Is he not thinking in those terms today as he steps there? Is it not a time for all to sheathe swords and brandish the olive branch, and shout peace? So, it is also a time for faith, so that the nation can move mountains. It is not the faith of clans, or the faith of rage, the faith of divisiveness, the faith of fear of the man who is the man of the hour. It is the faith of love, the faith in love. It is the sort of genuine love that James Joyce describes as “love loves to love love.” It means we should be dovish, not divisive.
This is also a love over generation. Many have seen the picture of Tinubu walking behind Abiola when the billionaire publisher was seeking to be the nation’s president. It was a dream taken to the slaughter by forces of regression. The nation suffered. The Yoruba felt cheated. Today is a healing across time. As Nixon said, “time is a great healer.” History has a capacity to heal itself like the broken bone of a toddler.
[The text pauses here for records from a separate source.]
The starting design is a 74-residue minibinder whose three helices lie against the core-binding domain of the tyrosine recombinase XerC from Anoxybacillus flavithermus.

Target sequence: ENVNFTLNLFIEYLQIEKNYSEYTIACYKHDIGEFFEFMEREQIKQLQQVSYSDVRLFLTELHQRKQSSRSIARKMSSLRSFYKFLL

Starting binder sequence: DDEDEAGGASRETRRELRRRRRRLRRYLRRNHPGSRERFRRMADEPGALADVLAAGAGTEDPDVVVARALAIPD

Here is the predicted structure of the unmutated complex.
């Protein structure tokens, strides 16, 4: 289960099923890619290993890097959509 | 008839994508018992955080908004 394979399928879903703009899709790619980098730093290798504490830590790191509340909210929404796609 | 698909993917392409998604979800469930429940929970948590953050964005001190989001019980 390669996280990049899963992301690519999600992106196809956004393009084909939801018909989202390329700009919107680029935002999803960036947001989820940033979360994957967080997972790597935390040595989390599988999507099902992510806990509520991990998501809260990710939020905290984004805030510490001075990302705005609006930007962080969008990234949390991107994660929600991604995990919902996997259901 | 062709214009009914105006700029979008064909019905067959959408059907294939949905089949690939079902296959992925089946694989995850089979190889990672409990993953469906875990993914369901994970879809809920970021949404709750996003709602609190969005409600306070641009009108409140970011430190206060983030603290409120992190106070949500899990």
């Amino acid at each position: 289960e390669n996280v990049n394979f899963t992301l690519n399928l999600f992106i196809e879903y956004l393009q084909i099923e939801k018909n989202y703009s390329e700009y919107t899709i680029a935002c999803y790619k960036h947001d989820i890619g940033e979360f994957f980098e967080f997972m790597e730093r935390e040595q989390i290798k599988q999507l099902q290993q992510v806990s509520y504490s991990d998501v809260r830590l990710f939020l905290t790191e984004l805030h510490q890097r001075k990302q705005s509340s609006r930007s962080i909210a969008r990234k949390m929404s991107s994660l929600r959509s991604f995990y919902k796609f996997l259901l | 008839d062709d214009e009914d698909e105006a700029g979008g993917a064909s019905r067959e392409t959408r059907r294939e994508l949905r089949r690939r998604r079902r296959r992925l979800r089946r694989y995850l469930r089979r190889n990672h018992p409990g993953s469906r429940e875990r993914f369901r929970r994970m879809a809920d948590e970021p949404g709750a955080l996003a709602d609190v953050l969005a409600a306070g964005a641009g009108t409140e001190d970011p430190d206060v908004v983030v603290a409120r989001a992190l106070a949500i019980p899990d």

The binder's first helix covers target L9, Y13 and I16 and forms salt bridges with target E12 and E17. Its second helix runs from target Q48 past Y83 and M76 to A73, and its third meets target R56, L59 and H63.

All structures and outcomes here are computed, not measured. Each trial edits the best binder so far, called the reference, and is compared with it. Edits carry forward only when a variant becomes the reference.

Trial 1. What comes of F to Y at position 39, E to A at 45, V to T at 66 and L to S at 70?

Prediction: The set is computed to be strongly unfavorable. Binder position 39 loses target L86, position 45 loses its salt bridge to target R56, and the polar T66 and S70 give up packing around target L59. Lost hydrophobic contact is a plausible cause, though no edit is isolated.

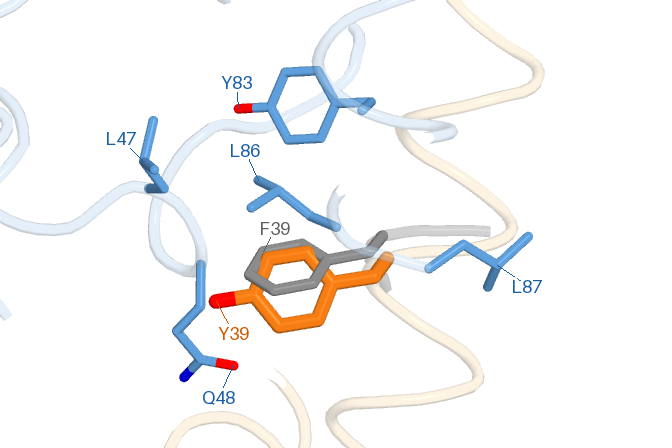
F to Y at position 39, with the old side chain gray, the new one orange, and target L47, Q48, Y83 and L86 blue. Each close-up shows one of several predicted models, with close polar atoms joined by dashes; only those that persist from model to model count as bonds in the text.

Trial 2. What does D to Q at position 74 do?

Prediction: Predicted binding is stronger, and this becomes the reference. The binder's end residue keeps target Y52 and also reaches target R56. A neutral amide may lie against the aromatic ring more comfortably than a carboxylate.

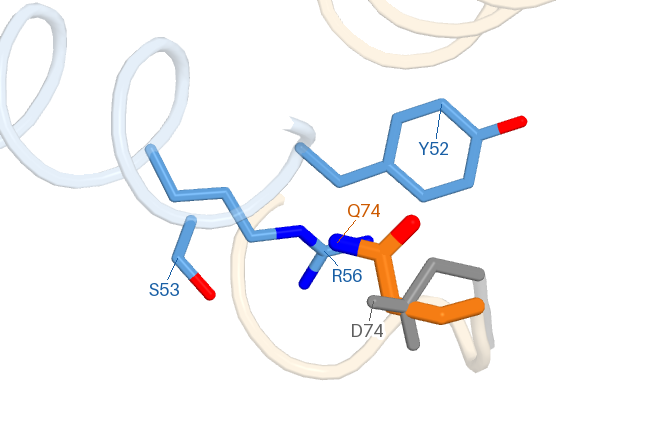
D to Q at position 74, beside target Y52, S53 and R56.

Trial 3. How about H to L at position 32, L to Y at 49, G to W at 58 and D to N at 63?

This is because we had trust in spite of the tempests of our history. And love destroys suspicion, and where trust stands, it is because of love. Confucius says, “without trust, we cannot stand.” But without love, there is no trust. It is love that opens the exit door to fear and distrust. Not a time to grieve but to give.
What Abiola did not have, Tinubu accepts today. It is an honour of history. It is history come full circle. German philosopher Nietzsche writes of history in his theory of eternal return. Today, June 12 returns to affirm and heal. No sense of triumphalism, no sense of boast, no slaughter, no dead. But the nation in one supreme hug of bears. That makes today doubly significant. So, it is also a faith in history that propels today. It is an offering across generations.
But it is faith that worked on the wings of love. As Apostle Paul noted, “And now abideth faith, hope, charity; the greatest of these is charity.”
NB: Sam Omatseye is a respected columnist with The Nation.